Tunable electronic anisotropy in single-crystal A2Cr3As3 (A = K, Rb) quasi-one-dimensional superconductors

TL;DR

This study reports the growth and analysis of single-crystal A2Cr3As3 superconductors, revealing tunable electronic anisotropy linked to inter-chain spacing and demonstrating quasi-one-dimensional electronic behavior.

Contribution

It introduces a method for growing high-quality single crystals and uncovers how alkali metal size influences electronic anisotropy and transport properties in A2Cr3As3 superconductors.

Findings

Superconducting transition temperatures of 6.1 K and 4.8 K for K and Rb compounds.

Strong normal state electronic anisotropy observed in Rb2Cr3As3.
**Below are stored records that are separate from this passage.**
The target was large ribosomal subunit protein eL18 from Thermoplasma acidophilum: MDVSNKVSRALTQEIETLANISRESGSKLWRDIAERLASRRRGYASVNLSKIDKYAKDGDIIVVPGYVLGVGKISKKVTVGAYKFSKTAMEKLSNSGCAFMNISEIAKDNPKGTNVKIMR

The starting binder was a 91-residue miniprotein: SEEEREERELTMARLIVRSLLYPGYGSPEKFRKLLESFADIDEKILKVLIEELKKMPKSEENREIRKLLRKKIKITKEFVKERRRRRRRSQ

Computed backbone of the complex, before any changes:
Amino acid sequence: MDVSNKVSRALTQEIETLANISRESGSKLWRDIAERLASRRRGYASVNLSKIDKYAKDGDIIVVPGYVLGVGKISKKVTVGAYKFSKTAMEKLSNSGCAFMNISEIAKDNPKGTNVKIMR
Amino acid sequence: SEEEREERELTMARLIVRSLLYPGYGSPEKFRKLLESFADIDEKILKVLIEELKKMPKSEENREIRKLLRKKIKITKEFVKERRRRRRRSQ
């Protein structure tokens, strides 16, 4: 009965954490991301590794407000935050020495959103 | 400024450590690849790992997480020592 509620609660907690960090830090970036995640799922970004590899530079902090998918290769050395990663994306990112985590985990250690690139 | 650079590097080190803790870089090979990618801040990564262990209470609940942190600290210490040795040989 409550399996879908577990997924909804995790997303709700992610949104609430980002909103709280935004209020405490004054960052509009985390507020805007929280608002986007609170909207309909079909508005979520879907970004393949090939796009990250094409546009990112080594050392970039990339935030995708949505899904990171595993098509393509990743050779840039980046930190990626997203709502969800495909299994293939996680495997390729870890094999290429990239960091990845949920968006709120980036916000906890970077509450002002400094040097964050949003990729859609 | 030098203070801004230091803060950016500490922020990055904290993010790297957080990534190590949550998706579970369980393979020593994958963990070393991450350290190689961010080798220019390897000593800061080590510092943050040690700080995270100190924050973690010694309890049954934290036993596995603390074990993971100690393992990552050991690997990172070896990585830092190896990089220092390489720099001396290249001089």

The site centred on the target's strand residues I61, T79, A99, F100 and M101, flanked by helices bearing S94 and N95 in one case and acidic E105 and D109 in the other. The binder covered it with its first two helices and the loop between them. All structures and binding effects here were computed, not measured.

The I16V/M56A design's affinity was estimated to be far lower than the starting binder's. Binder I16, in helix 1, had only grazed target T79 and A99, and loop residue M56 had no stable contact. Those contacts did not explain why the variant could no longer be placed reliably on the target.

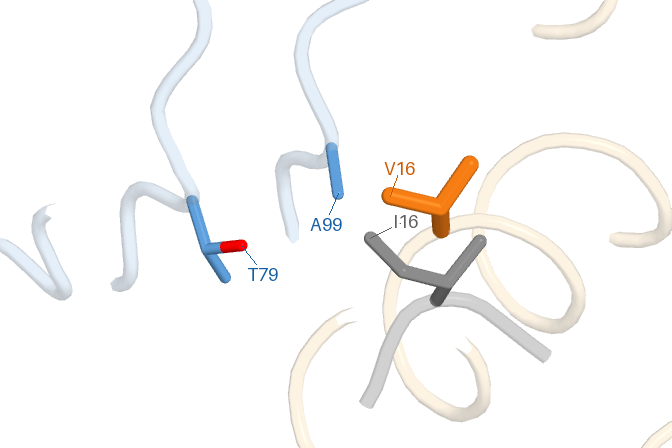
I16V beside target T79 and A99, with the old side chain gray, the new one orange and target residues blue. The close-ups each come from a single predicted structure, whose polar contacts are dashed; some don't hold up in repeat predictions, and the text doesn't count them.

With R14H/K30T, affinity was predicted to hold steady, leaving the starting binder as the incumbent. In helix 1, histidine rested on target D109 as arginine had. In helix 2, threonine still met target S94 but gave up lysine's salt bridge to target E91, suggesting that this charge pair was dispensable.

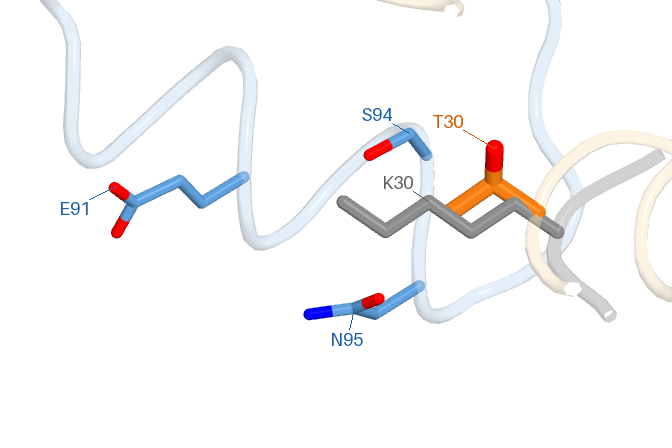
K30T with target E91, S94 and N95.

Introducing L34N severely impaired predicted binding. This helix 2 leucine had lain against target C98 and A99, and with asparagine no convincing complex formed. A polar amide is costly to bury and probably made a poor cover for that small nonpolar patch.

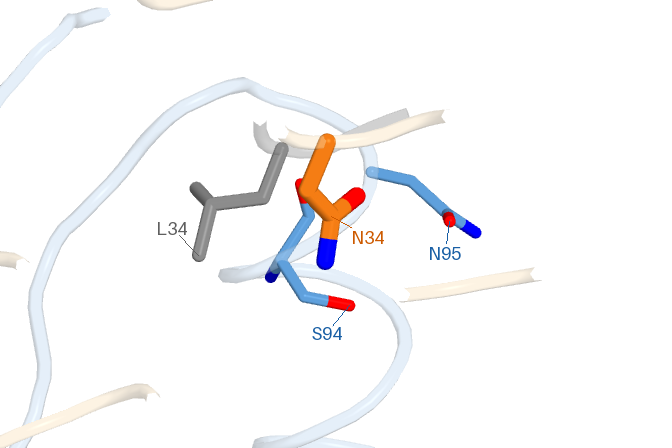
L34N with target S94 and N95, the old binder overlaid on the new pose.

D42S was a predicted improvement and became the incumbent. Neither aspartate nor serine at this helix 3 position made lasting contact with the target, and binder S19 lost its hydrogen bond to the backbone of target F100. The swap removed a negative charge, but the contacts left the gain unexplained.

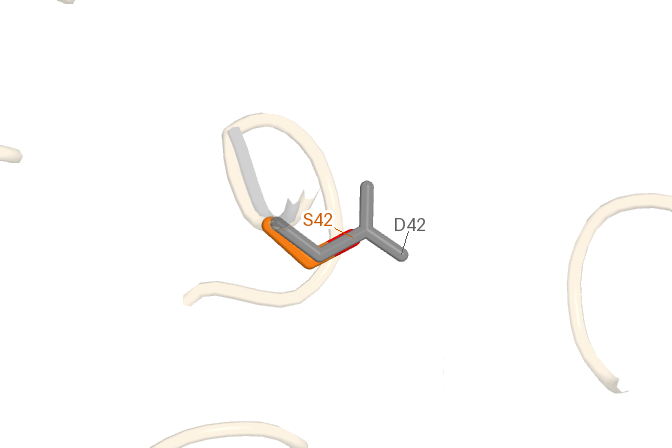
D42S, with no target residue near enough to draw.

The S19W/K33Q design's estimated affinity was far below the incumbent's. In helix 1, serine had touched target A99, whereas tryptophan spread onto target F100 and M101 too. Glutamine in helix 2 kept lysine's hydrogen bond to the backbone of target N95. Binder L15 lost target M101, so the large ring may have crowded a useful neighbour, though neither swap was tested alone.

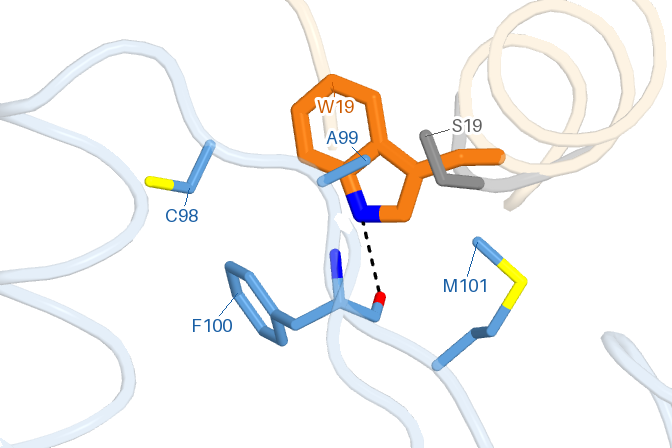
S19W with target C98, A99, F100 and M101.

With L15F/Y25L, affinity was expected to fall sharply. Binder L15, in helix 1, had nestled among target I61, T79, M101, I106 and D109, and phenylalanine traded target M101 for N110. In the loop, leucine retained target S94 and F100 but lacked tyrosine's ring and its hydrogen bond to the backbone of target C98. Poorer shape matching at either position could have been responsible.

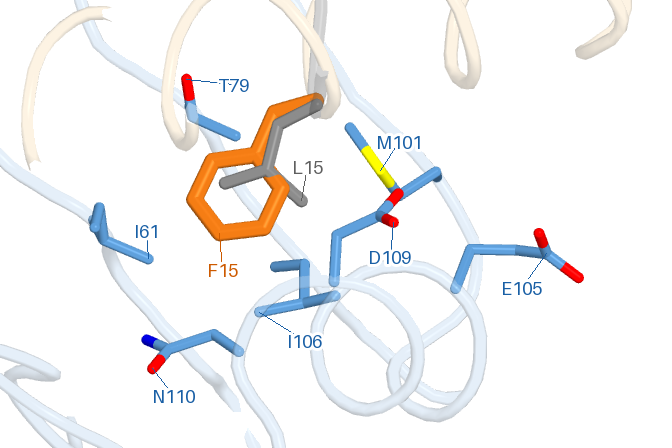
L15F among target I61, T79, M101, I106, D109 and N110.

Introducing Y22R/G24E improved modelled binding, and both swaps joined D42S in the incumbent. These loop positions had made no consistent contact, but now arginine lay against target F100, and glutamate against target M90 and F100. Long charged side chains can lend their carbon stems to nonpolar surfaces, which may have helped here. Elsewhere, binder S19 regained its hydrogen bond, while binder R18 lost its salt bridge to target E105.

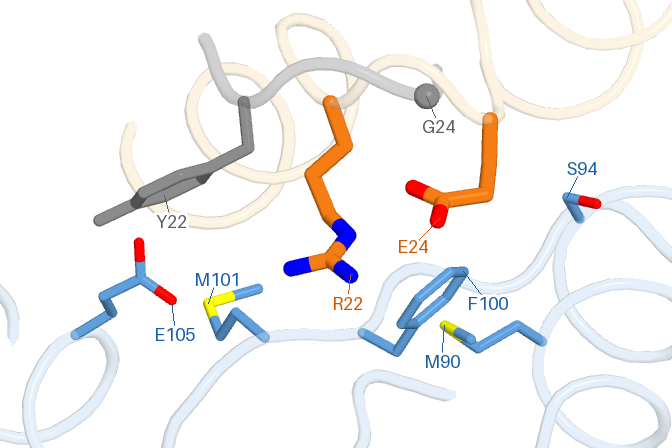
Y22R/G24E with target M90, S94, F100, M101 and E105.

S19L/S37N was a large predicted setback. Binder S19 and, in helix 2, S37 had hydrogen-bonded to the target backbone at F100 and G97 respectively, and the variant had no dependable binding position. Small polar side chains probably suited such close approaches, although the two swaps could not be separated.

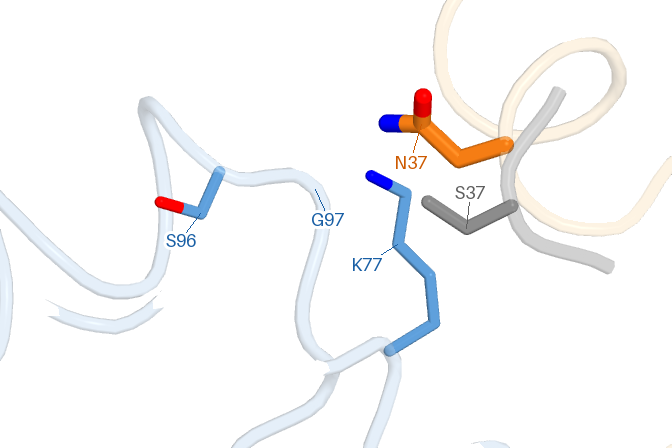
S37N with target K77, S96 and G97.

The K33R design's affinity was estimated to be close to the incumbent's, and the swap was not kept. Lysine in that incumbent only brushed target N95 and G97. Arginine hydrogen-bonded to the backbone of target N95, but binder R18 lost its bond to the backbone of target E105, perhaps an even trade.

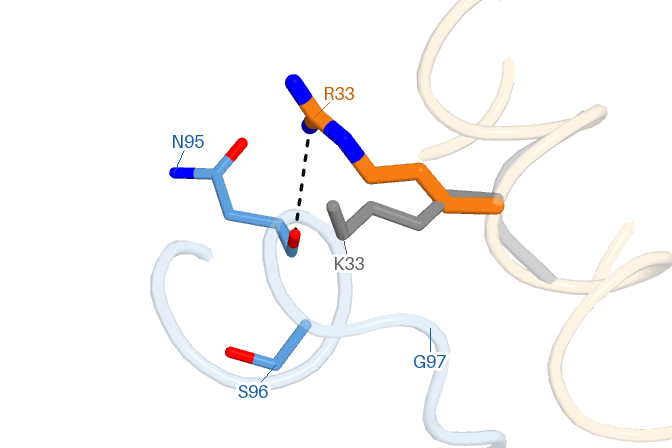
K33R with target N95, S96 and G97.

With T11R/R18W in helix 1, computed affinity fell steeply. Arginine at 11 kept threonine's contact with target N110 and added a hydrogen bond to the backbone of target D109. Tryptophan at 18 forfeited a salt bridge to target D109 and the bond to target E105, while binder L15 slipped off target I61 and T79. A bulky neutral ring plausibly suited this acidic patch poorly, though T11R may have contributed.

Enhanced conductivity and magnetoresistance linked to increased inter-chain spacing.

Abstract

Single crystals of A2Cr3As3 (A = K, Rb) were successfully grown using a self-flux method and studied via structural, transport and thermodynamic measurement techniques. The superconducting state properties between the two species are similar, with critical temperatures of 6.1 K and 4.8 K in K2Cr3As3 and Rb2Cr3As3, respectively. However, the emergence of a strong normal state electronic anisotropy in Rb2Cr3As3 suggests a unique electronic tuning parameter is coupled to the inter-chain spacing in the A2Cr3As3 structure, which increases with alkali metal ionic size while the one-dimensional [(Cr3As3)^{2-}]_{\infty} chain structure itself remains essentially unchanged. Together with dramatic enhancements in both conductivity and magnetoresistance (MR), the appearance of a strong anisotropy in the MR of Rb2Cr3As3 is consistent with the proposed quasi-one-dimensional character of band structure and its evolution with alkali metal species in this new family of superconductors.